Stabijhoun
Geschiedenis van het ras
Toen de buitenlandse jachthonden nog niet zo in de mode waren, werden in Friesland twee inheemse rassen voor de jacht gebruikt, de Stabijhoun en de Wetterhoun. De Stabijhoun werd veel gebruikt bij de jacht op haar- en veerwild, zoals die toen nog algemeen op de hoge zandgronden van Friesland werd beoefend. Het was de hond van de kleine man, die met hem ging jagen, maar hem ook gebruikte als waakhond en voor het onschadelijk maken van ongedierte, zoals bunzings, mollen, ratten en zelfs, in de 19e eeuw, otters.
De Stabijhoun, in Friesland ook wel Bijke genoemd, zorgde voor aanvulling van het vaak karige arbeidersloon.
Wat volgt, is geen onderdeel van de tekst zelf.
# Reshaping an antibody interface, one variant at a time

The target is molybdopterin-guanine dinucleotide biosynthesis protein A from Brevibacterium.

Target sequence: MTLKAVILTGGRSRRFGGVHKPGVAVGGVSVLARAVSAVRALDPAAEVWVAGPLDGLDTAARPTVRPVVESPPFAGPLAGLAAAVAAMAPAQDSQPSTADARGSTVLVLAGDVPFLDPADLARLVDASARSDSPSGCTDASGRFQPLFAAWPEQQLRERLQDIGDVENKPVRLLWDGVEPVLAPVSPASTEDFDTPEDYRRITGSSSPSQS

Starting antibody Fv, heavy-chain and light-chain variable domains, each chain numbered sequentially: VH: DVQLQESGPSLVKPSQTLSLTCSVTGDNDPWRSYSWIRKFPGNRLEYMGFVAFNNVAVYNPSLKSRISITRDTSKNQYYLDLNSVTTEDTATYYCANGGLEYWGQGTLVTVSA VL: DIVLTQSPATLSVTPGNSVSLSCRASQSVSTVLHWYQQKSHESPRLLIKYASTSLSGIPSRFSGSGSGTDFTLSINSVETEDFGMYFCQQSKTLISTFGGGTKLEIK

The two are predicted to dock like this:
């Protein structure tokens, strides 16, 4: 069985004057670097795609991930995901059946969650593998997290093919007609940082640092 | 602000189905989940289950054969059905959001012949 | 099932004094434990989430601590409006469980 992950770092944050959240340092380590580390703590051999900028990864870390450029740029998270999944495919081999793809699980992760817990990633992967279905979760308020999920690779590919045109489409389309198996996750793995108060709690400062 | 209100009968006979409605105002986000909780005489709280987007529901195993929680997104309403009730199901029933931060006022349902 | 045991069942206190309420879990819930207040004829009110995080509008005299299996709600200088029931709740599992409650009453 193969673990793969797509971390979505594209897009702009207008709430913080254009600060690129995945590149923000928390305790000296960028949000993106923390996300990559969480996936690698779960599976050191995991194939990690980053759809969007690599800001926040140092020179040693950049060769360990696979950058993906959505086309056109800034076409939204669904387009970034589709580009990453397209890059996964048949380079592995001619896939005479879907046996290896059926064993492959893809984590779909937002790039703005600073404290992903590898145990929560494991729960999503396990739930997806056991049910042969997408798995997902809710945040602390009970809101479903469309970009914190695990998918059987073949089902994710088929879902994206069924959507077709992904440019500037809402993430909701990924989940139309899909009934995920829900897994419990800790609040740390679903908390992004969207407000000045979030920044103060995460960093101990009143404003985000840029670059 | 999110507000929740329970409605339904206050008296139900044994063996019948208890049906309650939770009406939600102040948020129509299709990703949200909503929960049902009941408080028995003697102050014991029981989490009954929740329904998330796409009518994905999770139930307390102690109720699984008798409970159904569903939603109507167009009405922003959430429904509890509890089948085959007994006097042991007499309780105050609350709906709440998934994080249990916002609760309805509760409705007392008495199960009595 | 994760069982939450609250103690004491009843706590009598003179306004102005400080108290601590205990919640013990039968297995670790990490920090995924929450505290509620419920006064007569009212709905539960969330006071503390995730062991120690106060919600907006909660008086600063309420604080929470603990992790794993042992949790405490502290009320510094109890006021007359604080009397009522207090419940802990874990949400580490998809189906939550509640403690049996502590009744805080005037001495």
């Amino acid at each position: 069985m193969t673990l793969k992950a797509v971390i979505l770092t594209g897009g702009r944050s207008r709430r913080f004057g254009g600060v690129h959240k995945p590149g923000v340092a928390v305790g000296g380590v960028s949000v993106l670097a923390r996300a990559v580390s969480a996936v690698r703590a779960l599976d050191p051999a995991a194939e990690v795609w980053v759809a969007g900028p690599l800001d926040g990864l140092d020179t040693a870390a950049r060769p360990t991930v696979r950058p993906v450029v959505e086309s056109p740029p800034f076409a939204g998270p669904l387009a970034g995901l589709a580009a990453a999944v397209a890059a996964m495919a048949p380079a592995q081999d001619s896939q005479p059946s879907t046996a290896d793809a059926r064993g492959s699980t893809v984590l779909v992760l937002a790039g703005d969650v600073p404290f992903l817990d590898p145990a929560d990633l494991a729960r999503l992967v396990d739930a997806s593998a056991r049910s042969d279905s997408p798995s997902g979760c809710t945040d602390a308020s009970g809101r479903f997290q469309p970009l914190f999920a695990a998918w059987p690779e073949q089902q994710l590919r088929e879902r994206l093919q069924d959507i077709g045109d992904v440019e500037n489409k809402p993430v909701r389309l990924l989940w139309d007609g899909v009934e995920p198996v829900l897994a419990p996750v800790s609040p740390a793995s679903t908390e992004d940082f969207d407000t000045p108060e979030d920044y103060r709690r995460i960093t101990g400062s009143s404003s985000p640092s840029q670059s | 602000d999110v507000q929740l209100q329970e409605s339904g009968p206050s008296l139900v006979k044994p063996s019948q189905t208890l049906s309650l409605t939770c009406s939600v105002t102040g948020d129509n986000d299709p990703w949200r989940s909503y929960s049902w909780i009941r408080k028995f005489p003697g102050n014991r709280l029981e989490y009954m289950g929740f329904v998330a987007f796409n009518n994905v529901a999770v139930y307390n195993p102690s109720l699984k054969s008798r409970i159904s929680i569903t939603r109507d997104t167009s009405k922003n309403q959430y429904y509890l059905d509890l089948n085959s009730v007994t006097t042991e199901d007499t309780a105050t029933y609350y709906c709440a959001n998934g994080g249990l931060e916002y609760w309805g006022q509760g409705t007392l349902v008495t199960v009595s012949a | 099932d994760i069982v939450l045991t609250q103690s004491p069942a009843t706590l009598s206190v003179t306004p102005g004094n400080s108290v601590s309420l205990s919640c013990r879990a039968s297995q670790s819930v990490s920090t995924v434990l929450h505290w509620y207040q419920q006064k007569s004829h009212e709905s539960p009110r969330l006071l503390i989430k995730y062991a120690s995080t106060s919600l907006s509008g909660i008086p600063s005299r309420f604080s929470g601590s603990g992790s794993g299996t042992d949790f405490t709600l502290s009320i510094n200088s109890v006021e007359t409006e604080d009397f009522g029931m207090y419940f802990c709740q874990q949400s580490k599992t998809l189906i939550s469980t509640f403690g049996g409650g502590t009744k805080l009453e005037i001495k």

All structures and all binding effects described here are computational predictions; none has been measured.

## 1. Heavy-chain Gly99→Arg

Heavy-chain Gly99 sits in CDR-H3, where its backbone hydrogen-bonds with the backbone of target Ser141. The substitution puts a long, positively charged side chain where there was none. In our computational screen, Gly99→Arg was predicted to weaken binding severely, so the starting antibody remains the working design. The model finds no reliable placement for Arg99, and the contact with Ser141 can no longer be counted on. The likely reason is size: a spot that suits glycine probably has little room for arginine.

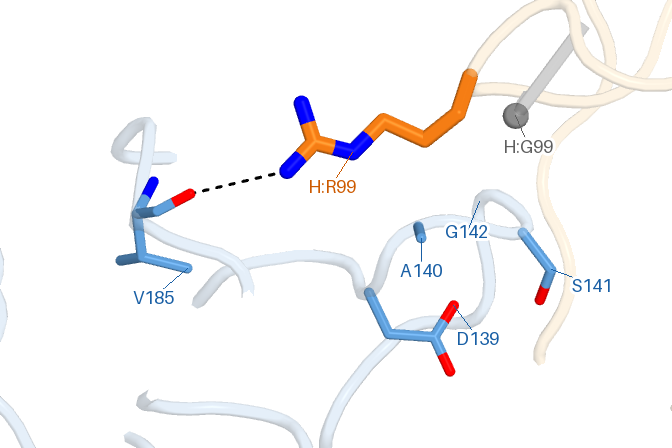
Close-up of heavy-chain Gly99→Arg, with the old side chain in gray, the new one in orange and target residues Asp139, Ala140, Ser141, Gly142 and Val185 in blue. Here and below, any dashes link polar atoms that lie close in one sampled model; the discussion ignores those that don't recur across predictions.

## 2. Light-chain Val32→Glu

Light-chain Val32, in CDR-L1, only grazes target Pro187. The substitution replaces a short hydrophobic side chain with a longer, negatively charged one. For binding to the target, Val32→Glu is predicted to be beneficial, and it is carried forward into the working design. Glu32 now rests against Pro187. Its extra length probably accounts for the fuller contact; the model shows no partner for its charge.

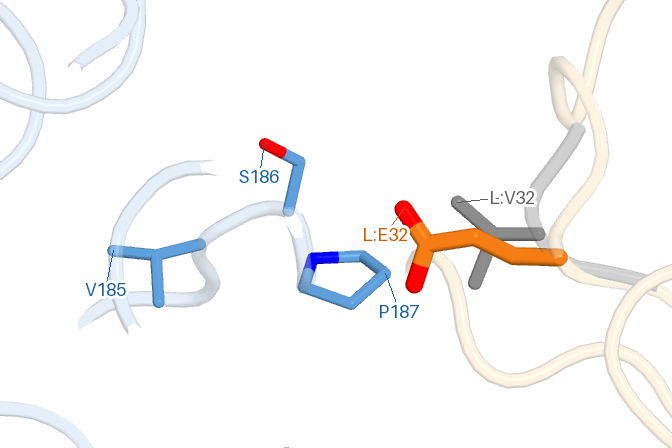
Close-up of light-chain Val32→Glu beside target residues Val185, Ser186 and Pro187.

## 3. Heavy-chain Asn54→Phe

De mollenvellen brachten een aardige bontprijs op. Ook nu nog wordt hij als verdelger van ongedierte zeer gewaardeerd.
Na de introductie van pointers en setters in het midden van de 19e eeuw verloren ze hun populariteit. De Stabijhoun is ongetwijfeld verwant aan de Drentsche Patrijshond en de Kleine Münsterländer, die in naburige provincies voorkwamen en verondersteld wordt dat ze afstammen van de spanjoelen of spaniels die tijdens de Spaanse bezetting meegekomen waren naar het noorden.
Men vindt Stabijhounen afgebeeld op schilderijen van o.a. Jan Steen, al zijn die afgebeelde honden kleiner van stuk. In 1942 is begonnen met gerichte fokkerij.